### WHAT THE TASK REQUIRES:
Extract, unchanged, every line from the top of the material below through the line with "Here is the", and no more.

### DATA FOR ANALYSIS:
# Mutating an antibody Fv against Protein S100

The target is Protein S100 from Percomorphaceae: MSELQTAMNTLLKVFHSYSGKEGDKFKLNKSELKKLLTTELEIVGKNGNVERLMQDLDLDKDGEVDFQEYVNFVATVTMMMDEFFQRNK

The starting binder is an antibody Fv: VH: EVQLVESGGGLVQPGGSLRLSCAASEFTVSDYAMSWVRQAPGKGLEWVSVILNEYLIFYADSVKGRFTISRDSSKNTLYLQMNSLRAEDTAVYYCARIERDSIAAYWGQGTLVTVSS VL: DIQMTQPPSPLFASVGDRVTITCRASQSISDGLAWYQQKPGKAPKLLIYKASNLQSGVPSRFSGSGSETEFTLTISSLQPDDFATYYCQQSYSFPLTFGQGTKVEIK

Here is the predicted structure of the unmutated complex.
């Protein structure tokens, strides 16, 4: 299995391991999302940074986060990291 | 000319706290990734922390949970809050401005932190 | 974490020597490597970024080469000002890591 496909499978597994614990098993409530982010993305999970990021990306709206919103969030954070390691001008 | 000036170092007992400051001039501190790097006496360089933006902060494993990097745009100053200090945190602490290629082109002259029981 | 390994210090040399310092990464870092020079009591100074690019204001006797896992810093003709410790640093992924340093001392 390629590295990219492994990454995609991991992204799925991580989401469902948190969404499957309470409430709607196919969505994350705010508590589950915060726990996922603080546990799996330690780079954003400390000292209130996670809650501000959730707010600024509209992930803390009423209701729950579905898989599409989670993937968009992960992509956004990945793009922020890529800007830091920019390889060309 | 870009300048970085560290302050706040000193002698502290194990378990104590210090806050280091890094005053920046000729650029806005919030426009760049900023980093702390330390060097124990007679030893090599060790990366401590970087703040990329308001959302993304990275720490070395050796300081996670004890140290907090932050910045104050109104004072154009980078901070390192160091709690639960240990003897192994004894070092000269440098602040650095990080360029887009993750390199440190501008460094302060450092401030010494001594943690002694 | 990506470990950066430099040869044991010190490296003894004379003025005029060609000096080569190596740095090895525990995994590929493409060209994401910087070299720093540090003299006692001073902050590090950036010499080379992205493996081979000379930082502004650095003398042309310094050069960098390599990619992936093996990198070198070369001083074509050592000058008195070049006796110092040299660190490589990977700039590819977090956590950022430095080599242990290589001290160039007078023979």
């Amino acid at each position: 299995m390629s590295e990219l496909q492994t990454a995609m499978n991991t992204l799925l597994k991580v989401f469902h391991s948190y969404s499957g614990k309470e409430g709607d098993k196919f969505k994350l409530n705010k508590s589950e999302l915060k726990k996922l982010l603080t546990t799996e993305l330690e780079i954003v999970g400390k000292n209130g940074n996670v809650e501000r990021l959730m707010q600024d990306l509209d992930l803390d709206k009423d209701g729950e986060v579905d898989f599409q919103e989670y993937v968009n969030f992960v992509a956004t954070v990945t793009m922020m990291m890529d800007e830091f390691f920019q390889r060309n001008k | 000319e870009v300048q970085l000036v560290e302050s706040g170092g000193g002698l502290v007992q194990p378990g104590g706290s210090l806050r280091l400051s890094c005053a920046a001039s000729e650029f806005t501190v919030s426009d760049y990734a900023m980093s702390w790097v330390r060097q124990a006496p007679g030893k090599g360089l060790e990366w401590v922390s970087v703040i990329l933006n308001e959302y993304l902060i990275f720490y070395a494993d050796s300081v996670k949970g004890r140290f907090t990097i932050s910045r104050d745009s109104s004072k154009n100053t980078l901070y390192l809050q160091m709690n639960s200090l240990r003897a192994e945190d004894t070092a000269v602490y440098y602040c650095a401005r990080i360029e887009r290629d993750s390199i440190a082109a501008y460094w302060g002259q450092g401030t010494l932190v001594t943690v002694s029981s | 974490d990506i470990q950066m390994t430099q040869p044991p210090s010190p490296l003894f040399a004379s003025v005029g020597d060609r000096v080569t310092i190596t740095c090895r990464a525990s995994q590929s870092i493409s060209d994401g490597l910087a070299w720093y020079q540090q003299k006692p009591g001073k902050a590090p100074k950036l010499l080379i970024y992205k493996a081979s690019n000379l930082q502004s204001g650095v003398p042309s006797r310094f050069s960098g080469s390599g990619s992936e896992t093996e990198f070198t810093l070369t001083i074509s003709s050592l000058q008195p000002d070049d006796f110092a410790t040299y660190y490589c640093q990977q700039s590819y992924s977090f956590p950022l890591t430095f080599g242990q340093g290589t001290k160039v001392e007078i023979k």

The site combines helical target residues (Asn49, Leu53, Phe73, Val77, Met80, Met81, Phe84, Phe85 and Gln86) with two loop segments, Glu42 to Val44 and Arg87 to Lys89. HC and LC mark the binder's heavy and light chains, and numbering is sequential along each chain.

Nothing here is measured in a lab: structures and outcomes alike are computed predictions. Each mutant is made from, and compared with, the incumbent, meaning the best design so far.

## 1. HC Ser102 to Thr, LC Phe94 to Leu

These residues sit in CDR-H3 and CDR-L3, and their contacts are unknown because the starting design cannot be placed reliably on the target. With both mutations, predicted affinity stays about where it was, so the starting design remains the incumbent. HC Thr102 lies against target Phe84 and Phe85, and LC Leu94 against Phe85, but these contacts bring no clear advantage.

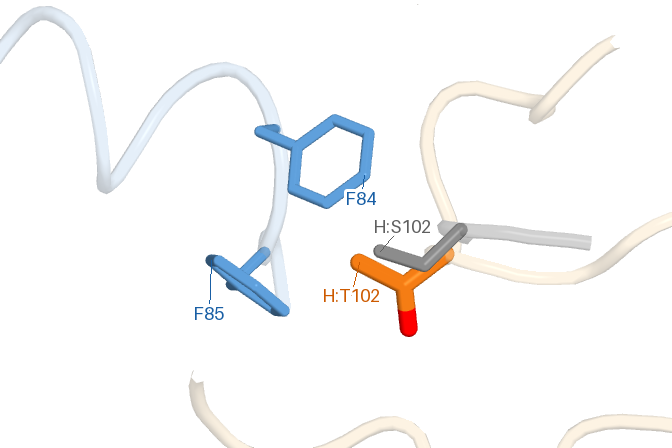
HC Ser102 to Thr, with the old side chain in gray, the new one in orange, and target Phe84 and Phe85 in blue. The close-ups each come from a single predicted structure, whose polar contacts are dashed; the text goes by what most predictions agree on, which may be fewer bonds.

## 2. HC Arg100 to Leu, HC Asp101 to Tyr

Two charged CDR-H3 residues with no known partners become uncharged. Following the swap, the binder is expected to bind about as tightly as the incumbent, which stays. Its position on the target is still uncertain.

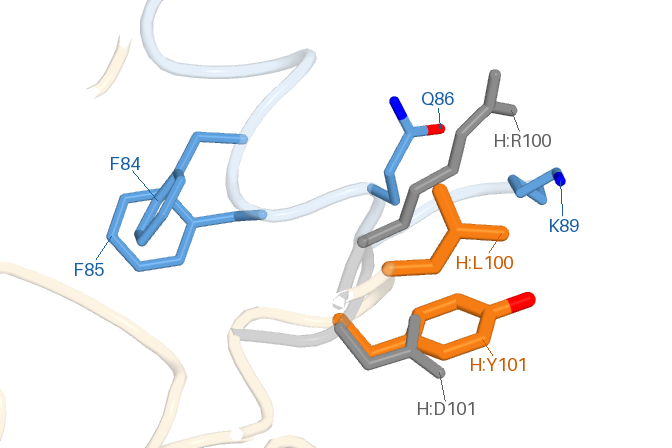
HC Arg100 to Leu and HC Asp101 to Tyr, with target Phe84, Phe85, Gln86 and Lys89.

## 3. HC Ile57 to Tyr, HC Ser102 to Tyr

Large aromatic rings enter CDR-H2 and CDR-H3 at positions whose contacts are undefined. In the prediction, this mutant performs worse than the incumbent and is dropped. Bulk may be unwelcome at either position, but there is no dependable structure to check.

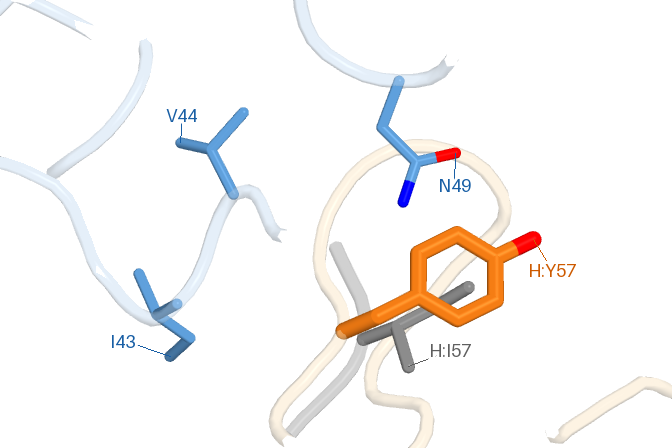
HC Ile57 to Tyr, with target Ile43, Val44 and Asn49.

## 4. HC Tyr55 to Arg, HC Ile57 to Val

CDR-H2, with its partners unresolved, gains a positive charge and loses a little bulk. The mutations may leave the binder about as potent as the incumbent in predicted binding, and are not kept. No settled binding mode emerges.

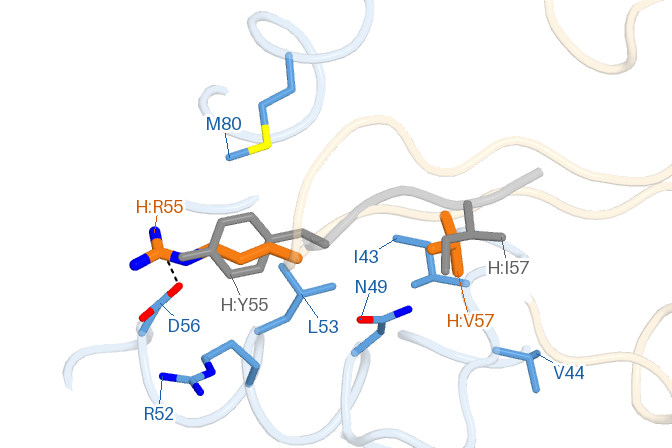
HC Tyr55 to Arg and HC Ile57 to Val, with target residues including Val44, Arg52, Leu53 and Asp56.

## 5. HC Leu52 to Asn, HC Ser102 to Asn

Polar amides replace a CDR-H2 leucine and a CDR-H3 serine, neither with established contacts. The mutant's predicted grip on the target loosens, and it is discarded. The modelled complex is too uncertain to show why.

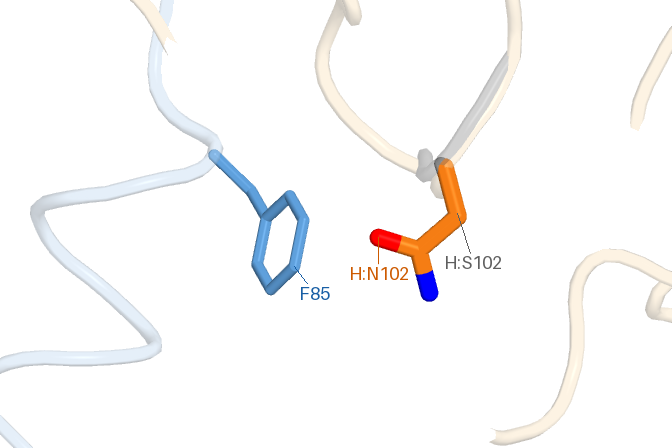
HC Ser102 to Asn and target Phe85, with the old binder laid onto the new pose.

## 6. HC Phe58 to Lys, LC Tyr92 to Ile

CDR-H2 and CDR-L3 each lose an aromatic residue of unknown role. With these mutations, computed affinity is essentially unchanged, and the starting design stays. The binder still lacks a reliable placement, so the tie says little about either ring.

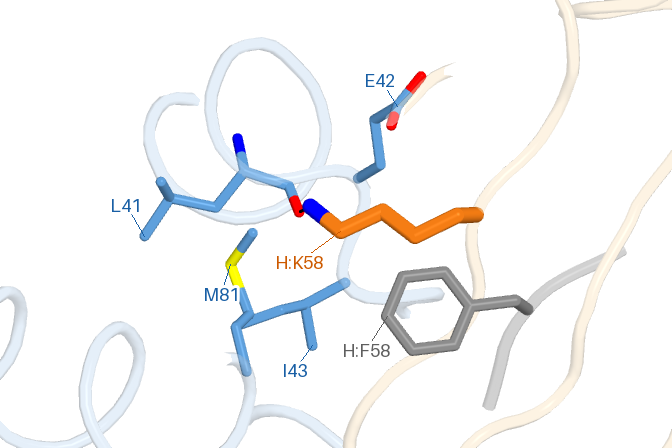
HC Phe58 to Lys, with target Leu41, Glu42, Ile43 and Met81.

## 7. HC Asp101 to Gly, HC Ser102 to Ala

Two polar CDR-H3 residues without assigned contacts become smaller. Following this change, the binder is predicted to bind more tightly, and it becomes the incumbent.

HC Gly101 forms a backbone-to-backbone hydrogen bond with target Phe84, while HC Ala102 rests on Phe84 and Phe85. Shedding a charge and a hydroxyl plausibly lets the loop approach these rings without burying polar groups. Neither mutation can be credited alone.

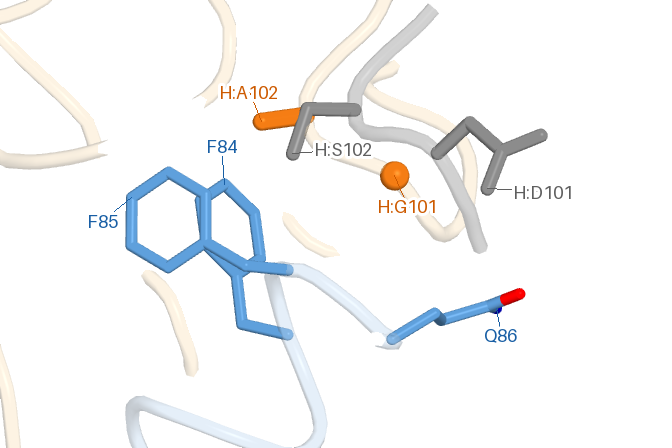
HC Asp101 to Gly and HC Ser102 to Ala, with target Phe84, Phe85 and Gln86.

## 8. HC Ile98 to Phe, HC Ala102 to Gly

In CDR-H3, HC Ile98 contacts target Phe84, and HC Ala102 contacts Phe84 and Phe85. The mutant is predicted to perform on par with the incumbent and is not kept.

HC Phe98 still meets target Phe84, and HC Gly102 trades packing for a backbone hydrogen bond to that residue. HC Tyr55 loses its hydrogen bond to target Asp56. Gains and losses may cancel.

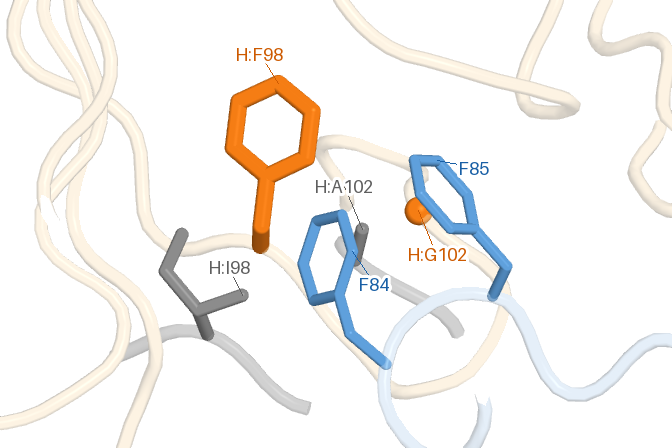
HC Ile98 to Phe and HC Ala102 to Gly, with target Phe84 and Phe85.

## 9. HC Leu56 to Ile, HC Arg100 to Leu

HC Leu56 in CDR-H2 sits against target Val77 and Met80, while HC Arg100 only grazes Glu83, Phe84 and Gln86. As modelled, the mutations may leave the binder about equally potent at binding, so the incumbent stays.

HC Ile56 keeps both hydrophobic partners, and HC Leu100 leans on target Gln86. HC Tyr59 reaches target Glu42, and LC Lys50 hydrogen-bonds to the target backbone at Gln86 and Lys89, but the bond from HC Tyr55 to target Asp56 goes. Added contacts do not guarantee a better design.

### TASK SOLUTION:
# Mutating an antibody Fv against Protein S100

The target is Protein S100 from Percomorphaceae: MSELQTAMNTLLKVFHSYSGKEGDKFKLNKSELKKLLTTELEIVGKNGNVERLMQDLDLDKDGEVDFQEYVNFVATVTMMMDEFFQRNK

The starting binder is an antibody Fv: VH: EVQLVESGGGLVQPGGSLRLSCAASEFTVSDYAMSWVRQAPGKGLEWVSVILNEYLIFYADSVKGRFTISRDSSKNTLYLQMNSLRAEDTAVYYCARIERDSIAAYWGQGTLVTVSS VL: DIQMTQPPSPLFASVGDRVTITCRASQSISDGLAWYQQKPGKAPKLLIYKASNLQSGVPSRFSGSGSETEFTLTISSLQPDDFATYYCQQSYSFPLTFGQGTKVEIK

Here is the predicted structure of the unmutated complex.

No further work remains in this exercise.